Since the beginning of his artistic career in the late 1970s, the artist has consistently developed only two ongoing series of works: “A.R.C.H.E.-DANCE” (figurative) and “Mystery” (abstract), with noticeably less focus on the later in his recent work. He is considered a traditionalist painter and has repeatedly expressed reservations with regard to the contemporary trends observed in academic and post-modern art.
Each of his works is a painstaking, deliberate creation reminiscent of a Far-Eastern exercise in calligraphy. The artist is in constant search of the perfect form that would reflect a given spiritual context. He has created his own iconography and formal system that includes humanoid and animalistic figures as well as images of higher beings (angels) and infernal creatures. The artist is particularly skilled in his use of colour contrast, multi-layer and value painting, although employed through a prism of deliberate simplification and devoid of perspective. All of these facets contribute to his highly recognisable and original style.
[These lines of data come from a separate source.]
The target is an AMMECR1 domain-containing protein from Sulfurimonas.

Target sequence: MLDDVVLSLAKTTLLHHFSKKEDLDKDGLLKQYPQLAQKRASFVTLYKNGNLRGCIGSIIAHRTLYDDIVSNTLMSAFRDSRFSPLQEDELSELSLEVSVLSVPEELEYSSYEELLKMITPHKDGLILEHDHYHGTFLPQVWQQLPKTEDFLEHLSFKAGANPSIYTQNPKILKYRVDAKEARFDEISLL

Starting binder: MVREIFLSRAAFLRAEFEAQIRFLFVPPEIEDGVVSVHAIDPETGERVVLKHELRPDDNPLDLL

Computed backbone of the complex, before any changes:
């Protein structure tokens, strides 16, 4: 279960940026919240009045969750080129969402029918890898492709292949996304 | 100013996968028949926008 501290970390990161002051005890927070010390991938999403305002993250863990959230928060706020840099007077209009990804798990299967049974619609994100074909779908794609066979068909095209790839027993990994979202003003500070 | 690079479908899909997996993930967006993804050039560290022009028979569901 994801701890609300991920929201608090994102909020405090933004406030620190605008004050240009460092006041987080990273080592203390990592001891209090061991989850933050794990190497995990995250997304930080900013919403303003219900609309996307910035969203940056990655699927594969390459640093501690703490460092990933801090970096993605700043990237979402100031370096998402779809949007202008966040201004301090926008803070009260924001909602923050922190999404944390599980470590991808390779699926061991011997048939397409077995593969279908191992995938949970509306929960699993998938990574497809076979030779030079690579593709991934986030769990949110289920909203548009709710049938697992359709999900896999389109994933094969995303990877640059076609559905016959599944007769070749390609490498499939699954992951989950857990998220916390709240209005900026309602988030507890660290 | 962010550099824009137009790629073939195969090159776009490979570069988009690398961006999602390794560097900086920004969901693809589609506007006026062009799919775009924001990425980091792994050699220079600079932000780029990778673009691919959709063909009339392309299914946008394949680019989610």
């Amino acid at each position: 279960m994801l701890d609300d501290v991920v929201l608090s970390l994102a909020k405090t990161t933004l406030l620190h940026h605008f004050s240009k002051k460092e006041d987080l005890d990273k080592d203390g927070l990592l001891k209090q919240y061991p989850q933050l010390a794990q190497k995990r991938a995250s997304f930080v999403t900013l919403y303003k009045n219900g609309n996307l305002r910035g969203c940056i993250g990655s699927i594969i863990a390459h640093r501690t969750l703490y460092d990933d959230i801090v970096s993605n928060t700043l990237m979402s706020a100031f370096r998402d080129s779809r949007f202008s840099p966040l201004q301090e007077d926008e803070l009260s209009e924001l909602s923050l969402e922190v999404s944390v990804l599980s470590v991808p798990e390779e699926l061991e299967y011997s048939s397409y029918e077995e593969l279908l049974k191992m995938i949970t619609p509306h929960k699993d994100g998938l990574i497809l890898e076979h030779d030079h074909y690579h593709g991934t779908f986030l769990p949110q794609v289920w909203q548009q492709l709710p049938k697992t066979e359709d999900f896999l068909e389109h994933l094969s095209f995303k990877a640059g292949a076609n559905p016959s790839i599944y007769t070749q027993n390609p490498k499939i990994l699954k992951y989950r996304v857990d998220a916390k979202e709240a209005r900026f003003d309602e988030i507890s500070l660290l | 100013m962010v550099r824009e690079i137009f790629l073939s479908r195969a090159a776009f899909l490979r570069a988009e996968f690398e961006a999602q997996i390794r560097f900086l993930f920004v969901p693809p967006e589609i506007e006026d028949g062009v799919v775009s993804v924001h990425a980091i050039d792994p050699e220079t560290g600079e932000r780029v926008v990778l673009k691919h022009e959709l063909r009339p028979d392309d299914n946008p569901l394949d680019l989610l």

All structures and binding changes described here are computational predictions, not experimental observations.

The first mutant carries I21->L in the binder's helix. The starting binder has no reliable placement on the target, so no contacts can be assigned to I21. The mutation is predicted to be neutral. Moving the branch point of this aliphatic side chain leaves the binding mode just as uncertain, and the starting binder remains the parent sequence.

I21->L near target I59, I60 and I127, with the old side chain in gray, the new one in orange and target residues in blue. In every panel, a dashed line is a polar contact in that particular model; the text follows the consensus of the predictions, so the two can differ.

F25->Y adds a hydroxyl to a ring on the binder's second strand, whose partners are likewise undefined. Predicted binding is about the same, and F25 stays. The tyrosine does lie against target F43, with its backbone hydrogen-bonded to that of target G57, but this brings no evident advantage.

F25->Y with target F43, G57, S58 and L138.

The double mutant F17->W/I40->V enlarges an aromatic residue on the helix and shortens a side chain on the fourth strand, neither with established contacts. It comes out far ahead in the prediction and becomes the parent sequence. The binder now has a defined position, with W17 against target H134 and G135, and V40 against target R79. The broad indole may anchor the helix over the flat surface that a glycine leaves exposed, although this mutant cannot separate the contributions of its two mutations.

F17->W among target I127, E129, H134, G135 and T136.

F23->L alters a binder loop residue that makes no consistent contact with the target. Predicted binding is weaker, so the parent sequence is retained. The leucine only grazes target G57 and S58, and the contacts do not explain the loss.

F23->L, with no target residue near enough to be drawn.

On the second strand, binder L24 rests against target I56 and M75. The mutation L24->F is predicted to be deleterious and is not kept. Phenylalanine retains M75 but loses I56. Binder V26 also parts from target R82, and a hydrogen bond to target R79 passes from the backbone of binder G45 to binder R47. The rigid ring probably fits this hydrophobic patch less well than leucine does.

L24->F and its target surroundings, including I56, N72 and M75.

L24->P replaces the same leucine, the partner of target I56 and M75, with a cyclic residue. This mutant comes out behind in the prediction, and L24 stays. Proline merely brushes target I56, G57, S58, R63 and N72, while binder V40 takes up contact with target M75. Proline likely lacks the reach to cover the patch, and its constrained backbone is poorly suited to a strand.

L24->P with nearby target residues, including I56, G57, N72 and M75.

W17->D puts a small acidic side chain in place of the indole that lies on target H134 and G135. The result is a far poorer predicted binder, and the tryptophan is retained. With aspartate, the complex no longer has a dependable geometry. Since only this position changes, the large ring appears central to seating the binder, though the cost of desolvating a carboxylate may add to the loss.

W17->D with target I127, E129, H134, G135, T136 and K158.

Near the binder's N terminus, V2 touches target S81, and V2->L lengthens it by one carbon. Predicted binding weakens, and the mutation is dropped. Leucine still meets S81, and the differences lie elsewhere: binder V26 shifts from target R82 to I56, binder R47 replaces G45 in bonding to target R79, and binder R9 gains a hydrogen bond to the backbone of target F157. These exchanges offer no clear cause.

His drawings typically depict a rationalised, abstracted background reminiscent of constructivist experimentation. At times, he also resorts to writing by including continuous vocabulary ornamentation as well as, less commonly, the expressive albeit equally sophisticated clash of black and white. The world of “A.R.C.H.E” is in itself not a complicated one – a man and a woman, faced with a plethora of primordial deities and demons, engaged in a never-ending struggle for dominance. Neither can exist without the other. They long for each other’s company as, according to ancient mythology, they both descend from a single, ancient being. The female-creatures are sometimes depicted as dangerous, clawed and hooked predators. The men are imbued with sexual potency.
Arche
“Arche”, a drawing on paper in the colour of heavily diluted tea. It depicts two deformed, humanoid figures facing each other. Their silhouettes seem twisted in random directions, their legs deformed, arms lopsided, hands clawed, necks unnaturally long and topped with tiny, simplified heads. The feet of both figures are tiny, spread out respectively towards the right and left of the page. White halos surround both their hears. The shapes – figures are drawn with black contour pen, the outlines are filled with dense, horizontal lines. The background is done analogically – with horizontal, oscillating, densely hand-drawn, black lines. The author outlines each of his drawings with a hand-drawn contour, creating an empty, three-centimetre margin in the colour of the paper. The drawing’s format is approximately 70 x 100 cm.
Arche
“Arche”, a painting on canvas, 40 x 50 cm, in oil. The author makes use of only two colours: dark-blue for the background and red for the figures. Eight shapes– including humanoid and animalistic figures - are scattered all over the canvas, in a highly dynamic way, as if a living presence was caught dancing accross on the canvas. Once can clearly discern heads, short or twisted tails, maws, chicken feet, paws, birdlike shapes. All the figures are depicted flatly, from the side. The artist does not sign his works.